DATASET ENTRIES -
************

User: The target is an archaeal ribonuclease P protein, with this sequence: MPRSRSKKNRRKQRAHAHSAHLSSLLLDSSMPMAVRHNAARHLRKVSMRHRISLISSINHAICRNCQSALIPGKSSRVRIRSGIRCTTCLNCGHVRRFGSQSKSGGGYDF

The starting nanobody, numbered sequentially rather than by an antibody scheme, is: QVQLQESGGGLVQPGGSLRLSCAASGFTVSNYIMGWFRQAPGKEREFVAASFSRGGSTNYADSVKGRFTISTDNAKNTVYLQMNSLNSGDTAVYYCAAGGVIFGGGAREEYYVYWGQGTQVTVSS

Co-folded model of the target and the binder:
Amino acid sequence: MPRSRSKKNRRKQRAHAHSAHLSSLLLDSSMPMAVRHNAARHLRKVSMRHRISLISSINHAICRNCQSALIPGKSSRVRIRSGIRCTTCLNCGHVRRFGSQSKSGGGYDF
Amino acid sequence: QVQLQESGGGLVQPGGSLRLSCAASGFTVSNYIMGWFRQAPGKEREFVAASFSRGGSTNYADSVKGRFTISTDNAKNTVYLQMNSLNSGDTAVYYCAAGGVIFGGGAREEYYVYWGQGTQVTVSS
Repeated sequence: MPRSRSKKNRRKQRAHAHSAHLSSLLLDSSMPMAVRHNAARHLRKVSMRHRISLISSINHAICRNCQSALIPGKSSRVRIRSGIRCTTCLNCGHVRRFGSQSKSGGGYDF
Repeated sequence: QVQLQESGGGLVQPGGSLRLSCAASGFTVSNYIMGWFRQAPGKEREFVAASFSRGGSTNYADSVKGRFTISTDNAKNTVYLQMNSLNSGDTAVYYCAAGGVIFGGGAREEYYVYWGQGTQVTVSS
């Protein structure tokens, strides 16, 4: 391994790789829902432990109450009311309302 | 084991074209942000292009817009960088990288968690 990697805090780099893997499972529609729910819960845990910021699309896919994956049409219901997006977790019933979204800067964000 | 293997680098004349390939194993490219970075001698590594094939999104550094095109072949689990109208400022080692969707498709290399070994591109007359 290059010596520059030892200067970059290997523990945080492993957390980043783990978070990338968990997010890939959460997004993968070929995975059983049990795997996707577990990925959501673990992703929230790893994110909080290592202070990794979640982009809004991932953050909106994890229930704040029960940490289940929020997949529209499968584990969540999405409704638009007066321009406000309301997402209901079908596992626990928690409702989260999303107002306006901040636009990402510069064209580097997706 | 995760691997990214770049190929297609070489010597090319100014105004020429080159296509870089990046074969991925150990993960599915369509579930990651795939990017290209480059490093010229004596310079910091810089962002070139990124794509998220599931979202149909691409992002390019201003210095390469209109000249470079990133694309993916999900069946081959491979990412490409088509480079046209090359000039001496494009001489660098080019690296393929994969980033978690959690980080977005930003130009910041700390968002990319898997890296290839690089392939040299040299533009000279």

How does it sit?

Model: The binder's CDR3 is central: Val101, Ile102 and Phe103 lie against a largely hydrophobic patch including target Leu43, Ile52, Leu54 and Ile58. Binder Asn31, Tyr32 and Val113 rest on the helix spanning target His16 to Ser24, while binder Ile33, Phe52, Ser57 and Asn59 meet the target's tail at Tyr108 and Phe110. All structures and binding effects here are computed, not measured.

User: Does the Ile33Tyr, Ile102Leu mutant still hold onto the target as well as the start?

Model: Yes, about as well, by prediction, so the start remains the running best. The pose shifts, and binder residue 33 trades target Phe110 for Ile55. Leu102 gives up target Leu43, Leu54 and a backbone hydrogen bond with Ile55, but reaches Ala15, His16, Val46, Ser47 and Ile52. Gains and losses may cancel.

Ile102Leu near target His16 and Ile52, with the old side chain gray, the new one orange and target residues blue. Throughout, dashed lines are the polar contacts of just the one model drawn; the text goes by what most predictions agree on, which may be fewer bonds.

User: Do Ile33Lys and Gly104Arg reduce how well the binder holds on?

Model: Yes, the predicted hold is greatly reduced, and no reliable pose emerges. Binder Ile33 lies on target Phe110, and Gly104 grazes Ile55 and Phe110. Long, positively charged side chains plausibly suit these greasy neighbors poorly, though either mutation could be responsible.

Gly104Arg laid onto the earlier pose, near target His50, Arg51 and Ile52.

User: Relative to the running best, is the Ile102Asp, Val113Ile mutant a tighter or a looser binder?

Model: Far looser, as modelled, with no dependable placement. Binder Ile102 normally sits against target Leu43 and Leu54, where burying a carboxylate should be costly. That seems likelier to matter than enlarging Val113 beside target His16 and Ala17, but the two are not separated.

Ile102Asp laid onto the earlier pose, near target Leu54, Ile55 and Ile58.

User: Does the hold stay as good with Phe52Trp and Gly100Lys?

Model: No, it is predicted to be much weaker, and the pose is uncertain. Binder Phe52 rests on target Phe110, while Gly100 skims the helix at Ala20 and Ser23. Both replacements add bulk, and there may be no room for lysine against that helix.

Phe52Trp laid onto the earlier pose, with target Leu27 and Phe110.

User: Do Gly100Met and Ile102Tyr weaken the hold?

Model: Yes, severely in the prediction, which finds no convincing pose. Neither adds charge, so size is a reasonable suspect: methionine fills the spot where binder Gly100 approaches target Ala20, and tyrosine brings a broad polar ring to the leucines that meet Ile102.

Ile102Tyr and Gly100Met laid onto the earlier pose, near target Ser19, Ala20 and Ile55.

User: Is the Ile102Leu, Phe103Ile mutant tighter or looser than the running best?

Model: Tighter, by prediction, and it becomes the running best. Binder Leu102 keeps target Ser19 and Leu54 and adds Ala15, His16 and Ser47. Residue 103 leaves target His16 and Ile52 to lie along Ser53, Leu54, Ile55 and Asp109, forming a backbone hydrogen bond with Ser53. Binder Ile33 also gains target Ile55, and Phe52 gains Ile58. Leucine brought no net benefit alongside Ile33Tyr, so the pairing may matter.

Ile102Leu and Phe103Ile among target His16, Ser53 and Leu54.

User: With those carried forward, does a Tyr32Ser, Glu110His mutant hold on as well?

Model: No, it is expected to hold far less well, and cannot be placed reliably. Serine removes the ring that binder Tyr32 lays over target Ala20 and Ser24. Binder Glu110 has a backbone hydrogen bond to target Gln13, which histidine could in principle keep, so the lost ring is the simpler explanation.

************

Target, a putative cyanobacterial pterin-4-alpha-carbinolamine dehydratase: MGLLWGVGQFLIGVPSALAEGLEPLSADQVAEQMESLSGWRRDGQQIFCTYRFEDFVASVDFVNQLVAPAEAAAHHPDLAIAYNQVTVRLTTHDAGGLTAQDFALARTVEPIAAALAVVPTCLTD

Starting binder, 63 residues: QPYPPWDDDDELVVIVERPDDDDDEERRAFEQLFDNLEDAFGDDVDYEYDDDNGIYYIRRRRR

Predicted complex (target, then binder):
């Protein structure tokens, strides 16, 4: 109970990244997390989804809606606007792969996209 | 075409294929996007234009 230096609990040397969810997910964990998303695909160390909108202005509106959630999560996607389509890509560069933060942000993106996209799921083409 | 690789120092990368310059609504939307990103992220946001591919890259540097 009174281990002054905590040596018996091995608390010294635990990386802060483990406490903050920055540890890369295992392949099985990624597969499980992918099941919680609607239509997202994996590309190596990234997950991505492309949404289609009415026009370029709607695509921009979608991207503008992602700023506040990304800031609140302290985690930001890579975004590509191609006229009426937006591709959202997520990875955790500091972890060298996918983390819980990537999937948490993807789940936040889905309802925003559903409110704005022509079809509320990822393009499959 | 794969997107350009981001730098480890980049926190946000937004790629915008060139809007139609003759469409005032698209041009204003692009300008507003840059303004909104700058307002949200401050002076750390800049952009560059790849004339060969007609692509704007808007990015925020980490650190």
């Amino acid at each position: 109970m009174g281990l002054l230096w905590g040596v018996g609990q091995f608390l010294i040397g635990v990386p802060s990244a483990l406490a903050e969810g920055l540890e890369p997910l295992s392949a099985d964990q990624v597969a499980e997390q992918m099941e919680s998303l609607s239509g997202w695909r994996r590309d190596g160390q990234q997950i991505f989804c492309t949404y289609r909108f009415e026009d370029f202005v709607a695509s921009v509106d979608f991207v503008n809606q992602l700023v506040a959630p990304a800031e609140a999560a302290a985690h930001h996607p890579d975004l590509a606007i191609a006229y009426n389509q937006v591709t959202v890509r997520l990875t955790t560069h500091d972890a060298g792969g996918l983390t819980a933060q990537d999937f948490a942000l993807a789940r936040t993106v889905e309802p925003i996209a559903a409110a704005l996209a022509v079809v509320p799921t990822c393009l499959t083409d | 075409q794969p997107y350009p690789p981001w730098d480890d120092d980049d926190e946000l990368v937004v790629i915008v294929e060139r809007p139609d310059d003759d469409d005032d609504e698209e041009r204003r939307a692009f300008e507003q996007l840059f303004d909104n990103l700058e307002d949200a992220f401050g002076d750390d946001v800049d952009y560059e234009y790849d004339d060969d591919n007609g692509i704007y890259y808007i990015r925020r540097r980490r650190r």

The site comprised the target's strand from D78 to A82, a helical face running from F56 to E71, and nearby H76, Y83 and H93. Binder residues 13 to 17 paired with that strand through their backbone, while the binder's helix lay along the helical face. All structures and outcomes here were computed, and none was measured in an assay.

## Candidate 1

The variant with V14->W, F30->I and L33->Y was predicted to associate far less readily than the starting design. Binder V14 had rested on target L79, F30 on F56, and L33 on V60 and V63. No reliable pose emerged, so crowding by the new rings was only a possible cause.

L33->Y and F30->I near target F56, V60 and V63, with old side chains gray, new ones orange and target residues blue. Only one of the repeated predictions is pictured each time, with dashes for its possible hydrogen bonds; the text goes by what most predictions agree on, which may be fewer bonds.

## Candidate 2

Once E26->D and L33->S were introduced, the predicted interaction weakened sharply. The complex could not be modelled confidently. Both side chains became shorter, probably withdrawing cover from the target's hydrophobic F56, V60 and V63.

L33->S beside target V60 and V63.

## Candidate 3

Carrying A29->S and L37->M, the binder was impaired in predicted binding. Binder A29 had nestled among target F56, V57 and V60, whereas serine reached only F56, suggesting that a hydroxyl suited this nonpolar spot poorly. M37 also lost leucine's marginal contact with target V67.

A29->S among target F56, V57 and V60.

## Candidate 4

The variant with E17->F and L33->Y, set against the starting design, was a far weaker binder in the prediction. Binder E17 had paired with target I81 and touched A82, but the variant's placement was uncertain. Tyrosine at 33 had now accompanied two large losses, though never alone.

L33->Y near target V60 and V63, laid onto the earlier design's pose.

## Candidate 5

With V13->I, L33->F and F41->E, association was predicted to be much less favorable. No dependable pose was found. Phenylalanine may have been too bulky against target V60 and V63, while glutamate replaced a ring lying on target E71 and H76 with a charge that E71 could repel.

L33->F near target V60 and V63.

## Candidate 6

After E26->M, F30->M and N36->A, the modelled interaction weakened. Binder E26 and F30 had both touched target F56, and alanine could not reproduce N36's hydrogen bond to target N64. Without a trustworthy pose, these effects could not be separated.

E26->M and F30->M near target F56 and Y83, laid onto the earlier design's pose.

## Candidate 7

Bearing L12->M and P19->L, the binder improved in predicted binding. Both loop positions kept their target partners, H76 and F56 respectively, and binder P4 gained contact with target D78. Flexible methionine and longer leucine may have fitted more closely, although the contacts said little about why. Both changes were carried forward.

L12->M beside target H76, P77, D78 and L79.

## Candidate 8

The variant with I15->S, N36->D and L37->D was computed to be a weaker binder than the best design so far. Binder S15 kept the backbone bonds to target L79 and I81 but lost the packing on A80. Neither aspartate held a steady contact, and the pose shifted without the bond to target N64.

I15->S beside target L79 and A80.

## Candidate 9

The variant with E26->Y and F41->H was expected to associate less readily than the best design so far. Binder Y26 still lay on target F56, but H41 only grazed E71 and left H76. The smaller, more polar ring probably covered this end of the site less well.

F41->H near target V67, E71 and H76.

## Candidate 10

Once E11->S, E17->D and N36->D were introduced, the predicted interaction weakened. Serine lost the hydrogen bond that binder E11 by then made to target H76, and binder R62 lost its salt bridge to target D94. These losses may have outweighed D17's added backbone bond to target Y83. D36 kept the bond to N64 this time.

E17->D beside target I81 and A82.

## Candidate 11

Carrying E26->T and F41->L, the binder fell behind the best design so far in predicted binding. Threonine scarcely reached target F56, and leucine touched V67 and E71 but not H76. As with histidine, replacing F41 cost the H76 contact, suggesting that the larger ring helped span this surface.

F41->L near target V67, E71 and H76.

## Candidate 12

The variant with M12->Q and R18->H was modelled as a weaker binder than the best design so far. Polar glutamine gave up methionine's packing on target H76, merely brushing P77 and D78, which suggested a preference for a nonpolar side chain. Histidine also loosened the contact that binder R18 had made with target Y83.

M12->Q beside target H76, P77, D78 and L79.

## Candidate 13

************

WHAT THIS TASK INVOLVES - Search the listing for the string "mutant". Copy each line where it is found.

SOLUTION FOR THIS PROBLEM -
User: Does the Ile33Tyr, Ile102Leu mutant still hold onto the target as well as the start?
User: Relative to the running best, is the Ile102Asp, Val113Ile mutant a tighter or a looser binder?
User: Is the Ile102Leu, Phe103Ile mutant tighter or looser than the running best?
User: With those carried forward, does a Tyr32Ser, Glu110His mutant hold on as well?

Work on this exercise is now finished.